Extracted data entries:
——————
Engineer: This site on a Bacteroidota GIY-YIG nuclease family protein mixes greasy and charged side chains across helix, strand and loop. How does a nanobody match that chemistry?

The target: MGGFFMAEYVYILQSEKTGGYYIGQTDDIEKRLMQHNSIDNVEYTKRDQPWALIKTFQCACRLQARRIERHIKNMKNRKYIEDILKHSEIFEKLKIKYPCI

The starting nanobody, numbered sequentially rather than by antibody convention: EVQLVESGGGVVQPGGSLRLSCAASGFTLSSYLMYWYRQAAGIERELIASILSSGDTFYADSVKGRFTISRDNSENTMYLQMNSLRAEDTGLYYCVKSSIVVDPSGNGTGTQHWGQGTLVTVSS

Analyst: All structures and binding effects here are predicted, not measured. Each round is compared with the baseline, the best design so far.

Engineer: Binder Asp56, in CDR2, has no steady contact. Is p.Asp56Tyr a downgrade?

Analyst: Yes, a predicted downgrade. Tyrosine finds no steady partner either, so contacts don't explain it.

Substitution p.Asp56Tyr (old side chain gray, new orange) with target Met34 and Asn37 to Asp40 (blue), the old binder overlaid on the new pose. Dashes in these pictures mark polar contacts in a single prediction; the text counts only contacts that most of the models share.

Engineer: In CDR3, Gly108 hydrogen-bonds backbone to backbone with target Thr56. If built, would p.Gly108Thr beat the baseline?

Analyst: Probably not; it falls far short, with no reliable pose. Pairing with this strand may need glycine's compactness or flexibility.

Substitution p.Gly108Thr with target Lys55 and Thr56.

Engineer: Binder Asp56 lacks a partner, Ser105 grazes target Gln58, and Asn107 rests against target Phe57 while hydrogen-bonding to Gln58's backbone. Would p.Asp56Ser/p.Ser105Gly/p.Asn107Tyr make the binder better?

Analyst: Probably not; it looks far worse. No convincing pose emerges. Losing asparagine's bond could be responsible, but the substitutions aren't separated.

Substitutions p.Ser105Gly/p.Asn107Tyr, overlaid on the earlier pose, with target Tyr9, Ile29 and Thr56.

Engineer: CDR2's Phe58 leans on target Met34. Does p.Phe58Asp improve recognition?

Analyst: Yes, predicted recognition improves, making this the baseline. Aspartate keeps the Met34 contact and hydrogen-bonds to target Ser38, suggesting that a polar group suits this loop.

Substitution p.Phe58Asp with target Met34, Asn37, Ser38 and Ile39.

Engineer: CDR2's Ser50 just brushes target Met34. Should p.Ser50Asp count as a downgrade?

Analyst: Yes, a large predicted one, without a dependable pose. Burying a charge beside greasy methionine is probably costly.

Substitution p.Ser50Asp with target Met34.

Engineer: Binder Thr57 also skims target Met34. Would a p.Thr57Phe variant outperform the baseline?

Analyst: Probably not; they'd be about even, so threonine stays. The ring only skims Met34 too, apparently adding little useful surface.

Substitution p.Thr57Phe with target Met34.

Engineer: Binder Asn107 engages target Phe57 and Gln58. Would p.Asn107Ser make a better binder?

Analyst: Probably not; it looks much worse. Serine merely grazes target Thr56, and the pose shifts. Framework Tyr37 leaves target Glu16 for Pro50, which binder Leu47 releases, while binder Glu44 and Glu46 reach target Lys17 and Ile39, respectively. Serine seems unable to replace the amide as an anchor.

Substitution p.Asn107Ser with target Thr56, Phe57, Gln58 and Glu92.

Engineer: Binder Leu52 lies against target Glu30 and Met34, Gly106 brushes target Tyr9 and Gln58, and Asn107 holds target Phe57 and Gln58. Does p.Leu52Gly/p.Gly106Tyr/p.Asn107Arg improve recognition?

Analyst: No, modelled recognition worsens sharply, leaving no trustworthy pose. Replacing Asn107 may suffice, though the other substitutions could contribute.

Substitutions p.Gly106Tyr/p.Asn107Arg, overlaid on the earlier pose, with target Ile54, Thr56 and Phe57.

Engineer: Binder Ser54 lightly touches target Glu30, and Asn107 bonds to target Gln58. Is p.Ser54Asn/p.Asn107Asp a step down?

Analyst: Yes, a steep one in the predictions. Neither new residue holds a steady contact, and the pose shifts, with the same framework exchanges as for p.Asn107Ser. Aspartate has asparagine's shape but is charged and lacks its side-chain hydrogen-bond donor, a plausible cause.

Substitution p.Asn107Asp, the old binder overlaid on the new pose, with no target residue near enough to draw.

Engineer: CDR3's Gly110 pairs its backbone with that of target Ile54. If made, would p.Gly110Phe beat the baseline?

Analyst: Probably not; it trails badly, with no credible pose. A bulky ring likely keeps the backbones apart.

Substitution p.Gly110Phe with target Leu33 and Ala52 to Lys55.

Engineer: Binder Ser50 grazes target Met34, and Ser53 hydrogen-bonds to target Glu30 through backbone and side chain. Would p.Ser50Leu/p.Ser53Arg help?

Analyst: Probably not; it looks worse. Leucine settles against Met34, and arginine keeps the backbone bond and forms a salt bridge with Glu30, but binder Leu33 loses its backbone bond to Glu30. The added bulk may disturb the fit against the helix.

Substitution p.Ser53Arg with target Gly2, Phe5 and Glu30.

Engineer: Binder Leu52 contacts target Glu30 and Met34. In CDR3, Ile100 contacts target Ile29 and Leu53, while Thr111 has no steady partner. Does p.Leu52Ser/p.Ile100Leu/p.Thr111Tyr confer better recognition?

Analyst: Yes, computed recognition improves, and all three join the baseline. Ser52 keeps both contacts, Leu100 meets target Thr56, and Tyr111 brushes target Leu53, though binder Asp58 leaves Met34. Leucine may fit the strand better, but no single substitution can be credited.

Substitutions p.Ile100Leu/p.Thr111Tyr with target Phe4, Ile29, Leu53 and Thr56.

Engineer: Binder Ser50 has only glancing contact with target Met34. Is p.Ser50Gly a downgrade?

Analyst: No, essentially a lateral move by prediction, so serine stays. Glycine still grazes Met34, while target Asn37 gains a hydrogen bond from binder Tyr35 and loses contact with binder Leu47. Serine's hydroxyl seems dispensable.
——————
* _BRIEF_:
Print all entries again, exactly.

* _OUTPUT OF THE TASK_:
Engineer: This site on a Bacteroidota GIY-YIG nuclease family protein mixes greasy and charged side chains across helix, strand and loop. How does a nanobody match that chemistry?

The target: MGGFFMAEYVYILQSEKTGGYYIGQTDDIEKRLMQHNSIDNVEYTKRDQPWALIKTFQCACRLQARRIERHIKNMKNRKYIEDILKHSEIFEKLKIKYPCI

The starting nanobody, numbered sequentially rather than by antibody convention: EVQLVESGGGVVQPGGSLRLSCAASGFTLSSYLMYWYRQAAGIERELIASILSSGDTFYADSVKGRFTISRDNSENTMYLQMNSLRAEDTGLYYCVKSSIVVDPSGNGTGTQHWGQGTLVTVSS

Analyst: All structures and binding effects here are predicted, not measured. Each round is compared with the baseline, the best design so far.

Engineer: Binder Asp56, in CDR2, has no steady contact. Is p.Asp56Tyr a downgrade?

Analyst: Yes, a predicted downgrade. Tyrosine finds no steady partner either, so contacts don't explain it.

Substitution p.Asp56Tyr (old side chain gray, new orange) with target Met34 and Asn37 to Asp40 (blue), the old binder overlaid on the new pose. Dashes in these pictures mark polar contacts in a single prediction; the text counts only contacts that most of the models share.

Engineer: In CDR3, Gly108 hydrogen-bonds backbone to backbone with target Thr56. If built, would p.Gly108Thr beat the baseline?

Analyst: Probably not; it falls far short, with no reliable pose. Pairing with this strand may need glycine's compactness or flexibility.

Substitution p.Gly108Thr with target Lys55 and Thr56.

Engineer: Binder Asp56 lacks a partner, Ser105 grazes target Gln58, and Asn107 rests against target Phe57 while hydrogen-bonding to Gln58's backbone. Would p.Asp56Ser/p.Ser105Gly/p.Asn107Tyr make the binder better?

Analyst: Probably not; it looks far worse. No convincing pose emerges. Losing asparagine's bond could be responsible, but the substitutions aren't separated.

Substitutions p.Ser105Gly/p.Asn107Tyr, overlaid on the earlier pose, with target Tyr9, Ile29 and Thr56.

Engineer: CDR2's Phe58 leans on target Met34. Does p.Phe58Asp improve recognition?

Analyst: Yes, predicted recognition improves, making this the baseline. Aspartate keeps the Met34 contact and hydrogen-bonds to target Ser38, suggesting that a polar group suits this loop.

Substitution p.Phe58Asp with target Met34, Asn37, Ser38 and Ile39.

Engineer: CDR2's Ser50 just brushes target Met34. Should p.Ser50Asp count as a downgrade?

Analyst: Yes, a large predicted one, without a dependable pose. Burying a charge beside greasy methionine is probably costly.

Substitution p.Ser50Asp with target Met34.

Engineer: Binder Thr57 also skims target Met34. Would a p.Thr57Phe variant outperform the baseline?

Analyst: Probably not; they'd be about even, so threonine stays. The ring only skims Met34 too, apparently adding little useful surface.

Substitution p.Thr57Phe with target Met34.

Engineer: Binder Asn107 engages target Phe57 and Gln58. Would p.Asn107Ser make a better binder?

Analyst: Probably not; it looks much worse. Serine merely grazes target Thr56, and the pose shifts. Framework Tyr37 leaves target Glu16 for Pro50, which binder Leu47 releases, while binder Glu44 and Glu46 reach target Lys17 and Ile39, respectively. Serine seems unable to replace the amide as an anchor.

Substitution p.Asn107Ser with target Thr56, Phe57, Gln58 and Glu92.

Engineer: Binder Leu52 lies against target Glu30 and Met34, Gly106 brushes target Tyr9 and Gln58, and Asn107 holds target Phe57 and Gln58. Does p.Leu52Gly/p.Gly106Tyr/p.Asn107Arg improve recognition?

Analyst: No, modelled recognition worsens sharply, leaving no trustworthy pose. Replacing Asn107 may suffice, though the other substitutions could contribute.

Substitutions p.Gly106Tyr/p.Asn107Arg, overlaid on the earlier pose, with target Ile54, Thr56 and Phe57.

Engineer: Binder Ser54 lightly touches target Glu30, and Asn107 bonds to target Gln58. Is p.Ser54Asn/p.Asn107Asp a step down?

Analyst: Yes, a steep one in the predictions. Neither new residue holds a steady contact, and the pose shifts, with the same framework exchanges as for p.Asn107Ser. Aspartate has asparagine's shape but is charged and lacks its side-chain hydrogen-bond donor, a plausible cause.

Substitution p.Asn107Asp, the old binder overlaid on the new pose, with no target residue near enough to draw.

Engineer: CDR3's Gly110 pairs its backbone with that of target Ile54. If made, would p.Gly110Phe beat the baseline?

Analyst: Probably not; it trails badly, with no credible pose. A bulky ring likely keeps the backbones apart.

Substitution p.Gly110Phe with target Leu33 and Ala52 to Lys55.

Engineer: Binder Ser50 grazes target Met34, and Ser53 hydrogen-bonds to target Glu30 through backbone and side chain. Would p.Ser50Leu/p.Ser53Arg help?

Analyst: Probably not; it looks worse. Leucine settles against Met34, and arginine keeps the backbone bond and forms a salt bridge with Glu30, but binder Leu33 loses its backbone bond to Glu30. The added bulk may disturb the fit against the helix.

Substitution p.Ser53Arg with target Gly2, Phe5 and Glu30.

Engineer: Binder Leu52 contacts target Glu30 and Met34. In CDR3, Ile100 contacts target Ile29 and Leu53, while Thr111 has no steady partner. Does p.Leu52Ser/p.Ile100Leu/p.Thr111Tyr confer better recognition?

Analyst: Yes, computed recognition improves, and all three join the baseline. Ser52 keeps both contacts, Leu100 meets target Thr56, and Tyr111 brushes target Leu53, though binder Asp58 leaves Met34. Leucine may fit the strand better, but no single substitution can be credited.

Substitutions p.Ile100Leu/p.Thr111Tyr with target Phe4, Ile29, Leu53 and Thr56.

Engineer: Binder Ser50 has only glancing contact with target Met34. Is p.Ser50Gly a downgrade?

Analyst: No, essentially a lateral move by prediction, so serine stays. Glycine still grazes Met34, while target Asn37 gains a hydrogen bond from binder Tyr35 and loses contact with binder Leu47. Serine's hydroxyl seems dispensable.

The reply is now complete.